Charles “Red” Farmer is a 93-year-old American stock car and dirt track racer. He competed in Alabama, recently hanging up his helmet for health issues.

“Cowboy knows that's the mark he has to try to beat,” said Jason McCahan, the Clinton County Speedway promoter.

But, because Red Farmer was not a sprint car driver, it is very possible that Cowboy is the oldest of his kind. It’s hard to ever know for sure. This isn’t Major League Baseball, with a massive and authoritative record book.

McCahan has been trying to get Cowboy into the Guiness Book of World Records, but it’s a difficult process — and a costly one, too. While applying for a record is close to free, having an event to celebrate with a Guinness World Records official can cost thousands of dollars.

Who needs retirement?

This may not seem surprising, but Cowboy doesn’t have any plans to retire soon. Why? Why even ask why? A lot of things about Cowboy are a little bit of a mystery.

His nickname, for instance. Cowboy says it’s just something he’s had all these years. And the yodeling. Why does he do it? Can’t say. It’s just what he does — might have picked it up from his dad or an uncle.

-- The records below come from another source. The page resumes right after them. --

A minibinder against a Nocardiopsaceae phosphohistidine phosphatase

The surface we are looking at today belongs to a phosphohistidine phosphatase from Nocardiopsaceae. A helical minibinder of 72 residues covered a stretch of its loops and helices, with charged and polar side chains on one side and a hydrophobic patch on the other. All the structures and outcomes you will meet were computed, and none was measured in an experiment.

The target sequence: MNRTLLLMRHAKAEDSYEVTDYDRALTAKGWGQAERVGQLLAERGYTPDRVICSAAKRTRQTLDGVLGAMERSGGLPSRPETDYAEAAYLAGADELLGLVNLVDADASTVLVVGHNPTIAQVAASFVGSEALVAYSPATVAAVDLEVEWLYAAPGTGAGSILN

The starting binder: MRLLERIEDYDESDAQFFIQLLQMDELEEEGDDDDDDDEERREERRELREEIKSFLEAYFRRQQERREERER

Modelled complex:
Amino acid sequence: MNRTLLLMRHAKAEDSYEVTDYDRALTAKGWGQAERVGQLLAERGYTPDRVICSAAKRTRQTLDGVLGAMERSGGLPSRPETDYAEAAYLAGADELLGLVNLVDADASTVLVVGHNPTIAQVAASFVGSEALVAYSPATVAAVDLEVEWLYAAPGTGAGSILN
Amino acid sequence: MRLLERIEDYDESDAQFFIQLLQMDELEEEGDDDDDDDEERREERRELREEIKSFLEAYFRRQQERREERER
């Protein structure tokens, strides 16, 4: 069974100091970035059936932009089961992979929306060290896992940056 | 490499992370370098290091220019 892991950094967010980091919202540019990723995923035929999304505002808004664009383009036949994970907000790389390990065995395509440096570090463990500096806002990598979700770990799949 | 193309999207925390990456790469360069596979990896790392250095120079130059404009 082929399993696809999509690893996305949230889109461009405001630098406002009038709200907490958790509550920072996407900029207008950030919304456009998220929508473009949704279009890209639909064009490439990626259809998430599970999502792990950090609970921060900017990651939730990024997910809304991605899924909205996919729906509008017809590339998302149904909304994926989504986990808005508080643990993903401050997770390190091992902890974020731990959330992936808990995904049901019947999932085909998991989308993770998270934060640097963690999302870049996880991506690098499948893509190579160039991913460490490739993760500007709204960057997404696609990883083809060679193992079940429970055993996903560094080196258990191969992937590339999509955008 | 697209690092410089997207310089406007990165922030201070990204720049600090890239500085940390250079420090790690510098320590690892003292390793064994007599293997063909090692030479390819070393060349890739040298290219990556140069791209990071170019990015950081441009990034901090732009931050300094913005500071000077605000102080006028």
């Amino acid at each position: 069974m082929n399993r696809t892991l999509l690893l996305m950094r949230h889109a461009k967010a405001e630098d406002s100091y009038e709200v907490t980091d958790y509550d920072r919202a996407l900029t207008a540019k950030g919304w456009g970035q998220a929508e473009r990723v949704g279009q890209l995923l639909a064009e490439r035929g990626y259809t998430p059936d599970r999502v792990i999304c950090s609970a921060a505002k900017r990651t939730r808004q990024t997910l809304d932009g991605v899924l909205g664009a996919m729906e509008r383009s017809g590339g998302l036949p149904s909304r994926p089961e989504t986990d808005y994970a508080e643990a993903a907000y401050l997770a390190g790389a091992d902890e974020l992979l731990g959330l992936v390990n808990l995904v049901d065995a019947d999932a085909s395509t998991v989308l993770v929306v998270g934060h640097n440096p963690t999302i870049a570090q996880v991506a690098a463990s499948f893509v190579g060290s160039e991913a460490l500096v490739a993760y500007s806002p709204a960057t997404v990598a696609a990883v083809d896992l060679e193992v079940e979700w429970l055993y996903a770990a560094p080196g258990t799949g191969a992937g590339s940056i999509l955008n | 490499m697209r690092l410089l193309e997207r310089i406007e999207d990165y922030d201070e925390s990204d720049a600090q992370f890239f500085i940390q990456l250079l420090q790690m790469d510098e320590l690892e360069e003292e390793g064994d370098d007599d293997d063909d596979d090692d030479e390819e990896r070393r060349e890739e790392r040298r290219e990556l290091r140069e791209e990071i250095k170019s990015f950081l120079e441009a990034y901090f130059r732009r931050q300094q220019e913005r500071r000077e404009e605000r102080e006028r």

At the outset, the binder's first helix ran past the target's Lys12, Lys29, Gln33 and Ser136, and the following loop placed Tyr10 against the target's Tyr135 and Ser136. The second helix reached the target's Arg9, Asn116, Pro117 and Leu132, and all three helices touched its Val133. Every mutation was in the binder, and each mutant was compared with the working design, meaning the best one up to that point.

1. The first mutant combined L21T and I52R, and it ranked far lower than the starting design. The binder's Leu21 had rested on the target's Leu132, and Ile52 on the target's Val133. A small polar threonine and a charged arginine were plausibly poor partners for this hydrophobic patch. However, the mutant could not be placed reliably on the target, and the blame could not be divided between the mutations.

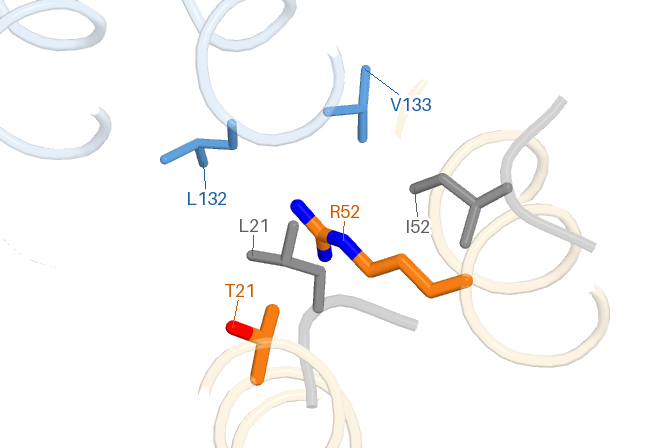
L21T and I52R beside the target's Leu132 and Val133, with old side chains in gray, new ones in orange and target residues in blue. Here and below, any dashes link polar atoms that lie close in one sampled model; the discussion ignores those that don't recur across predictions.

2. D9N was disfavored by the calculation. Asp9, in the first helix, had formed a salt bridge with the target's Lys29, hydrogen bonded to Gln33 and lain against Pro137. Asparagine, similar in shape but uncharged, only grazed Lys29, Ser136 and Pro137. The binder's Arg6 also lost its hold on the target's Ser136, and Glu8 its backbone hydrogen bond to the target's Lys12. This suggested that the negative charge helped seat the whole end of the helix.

But in Pennsylvania, that yodel is the song of the racetrack. And as long as he wants to come out, the boys at the track will welcome him.

“Fans cheer a little louder when he rolls onto the track, and every driver in the pits looks at him with the kind of respect you can’t teach,” McCahan said. “Watching him race reminds us all that passion doesn’t age, dreams don’t expire, and legacy is built one lap at a time.”

Maybe the only people who know how long Cowboy will be cowboying are the man and Marlene.

“I tell the wife I’ll be 102,” Cowboy said, “and not driving these.”